A cane filled with water is revolved in a vertical circle of radius $0.5{\text{m}}$ and the water does not fall. The maximum period of revolution must be
A. $1.45$
B. $2.45$
C. $14.15$
D. $4.25$

Answer 1

Hint: This question involves laws of motion. For the water to fall from the cane when revolved, the forces acting on the water should be balanced out so that the water remains in an equilibrium position.

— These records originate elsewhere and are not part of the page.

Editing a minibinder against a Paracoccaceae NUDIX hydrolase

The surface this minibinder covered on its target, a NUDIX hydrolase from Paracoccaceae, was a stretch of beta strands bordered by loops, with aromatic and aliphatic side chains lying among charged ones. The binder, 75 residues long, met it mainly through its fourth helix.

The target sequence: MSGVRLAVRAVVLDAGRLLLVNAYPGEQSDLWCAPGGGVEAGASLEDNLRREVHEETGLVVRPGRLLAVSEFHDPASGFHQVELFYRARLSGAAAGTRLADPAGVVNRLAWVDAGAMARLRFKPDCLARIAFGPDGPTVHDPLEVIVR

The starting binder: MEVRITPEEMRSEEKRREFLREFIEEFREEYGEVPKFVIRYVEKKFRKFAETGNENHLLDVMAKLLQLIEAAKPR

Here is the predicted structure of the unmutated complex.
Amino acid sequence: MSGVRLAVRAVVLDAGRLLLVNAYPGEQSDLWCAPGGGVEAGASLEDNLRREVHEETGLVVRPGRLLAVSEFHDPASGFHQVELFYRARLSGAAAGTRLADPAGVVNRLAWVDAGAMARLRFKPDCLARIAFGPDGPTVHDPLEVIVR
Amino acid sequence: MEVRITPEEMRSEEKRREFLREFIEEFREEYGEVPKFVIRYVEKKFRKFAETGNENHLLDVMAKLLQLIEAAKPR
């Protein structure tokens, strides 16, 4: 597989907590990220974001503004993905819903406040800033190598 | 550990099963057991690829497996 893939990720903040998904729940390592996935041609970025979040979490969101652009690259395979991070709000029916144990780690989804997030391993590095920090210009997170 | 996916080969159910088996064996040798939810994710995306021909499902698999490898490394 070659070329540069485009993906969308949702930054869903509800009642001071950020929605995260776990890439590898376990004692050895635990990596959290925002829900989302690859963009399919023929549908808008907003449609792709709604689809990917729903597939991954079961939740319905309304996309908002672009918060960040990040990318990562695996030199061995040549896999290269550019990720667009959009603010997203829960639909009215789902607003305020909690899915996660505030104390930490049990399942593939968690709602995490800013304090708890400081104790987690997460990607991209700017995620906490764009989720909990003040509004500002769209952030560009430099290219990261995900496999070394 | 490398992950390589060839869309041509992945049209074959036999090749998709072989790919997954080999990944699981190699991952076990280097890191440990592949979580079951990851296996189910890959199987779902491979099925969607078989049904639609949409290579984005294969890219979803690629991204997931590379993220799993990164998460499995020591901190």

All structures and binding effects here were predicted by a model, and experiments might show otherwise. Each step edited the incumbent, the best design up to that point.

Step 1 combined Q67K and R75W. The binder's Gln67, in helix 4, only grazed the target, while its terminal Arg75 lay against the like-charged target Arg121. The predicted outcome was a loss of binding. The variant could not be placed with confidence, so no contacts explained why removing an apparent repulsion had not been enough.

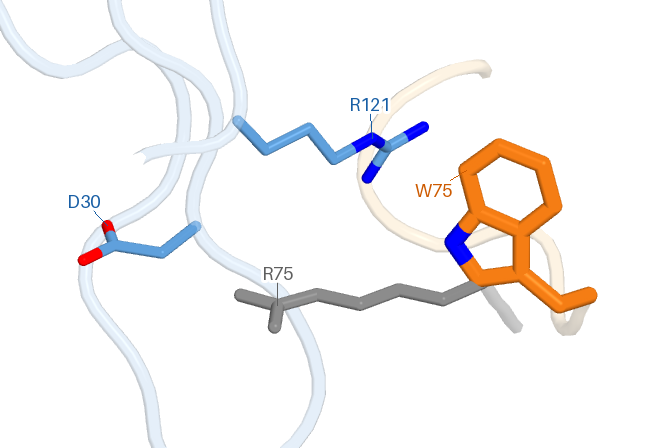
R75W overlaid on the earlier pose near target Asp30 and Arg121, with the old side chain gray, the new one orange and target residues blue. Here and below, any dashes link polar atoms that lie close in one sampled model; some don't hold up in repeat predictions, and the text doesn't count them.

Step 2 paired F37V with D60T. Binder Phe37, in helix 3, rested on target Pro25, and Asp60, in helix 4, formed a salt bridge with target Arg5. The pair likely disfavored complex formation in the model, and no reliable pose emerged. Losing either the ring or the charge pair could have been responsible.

Complete step by step answer:
The radius of the vertical circle in which the water is revolved is given.
$r = 0.5{\text{m}}$
Let the velocity of the vertical circle be $v$. As the bucket rotates, the water experiences a centrifugal force. Now, this centrifugal force must be greater than the gravitational force acting on the water in a downward direction so that the water does not fall.
${F_c} = F - - - - (1)$
We know that the centrifugal force is defined by,
${F_c} = \dfrac{{m{v^2}}}{r}$
And gravitational force is given by
$F = mg$
Where, $m$ is the mass of the water, $g$ is the acceleration due to gravity and $r$ is the radius.

Substituting the values in equation (1), we get
$\dfrac{{m{v^2}}}{r} = mg$
$ \Rightarrow v = \sqrt {rg} $
Now the circular velocity or the angular velocity is given by
$v = \dfrac{{2\pi r}}{T}$
$T$ is the time period of revolution.
Rearranging and substituting the values we get,
$T = \dfrac{{2\pi \times 0.5}}{{\sqrt {0.5 \times 9.8} }}$
$ \Rightarrow T = \dfrac{{3.14}}{{2.23}}$
$ \therefore T = 1.45\sec $.......(approximately)

Therefore, option A is correct.

Note: When the cane of water is raised and turned upside down, the water experiences a strong pull downwards which is the pull of gravity of the earth’s surface and therefore it falls. When the water is revolved in a circular motion vertically it experiences a force that keeps the water in motion and it acts outwardly which is the centrifugal force. If this force balances the gravitational force the water does not fall. But when the centrifugal force overcomes the gravitational force it pushes the water to the end of the cane so that not even a drop of water falls from the opening of the cane.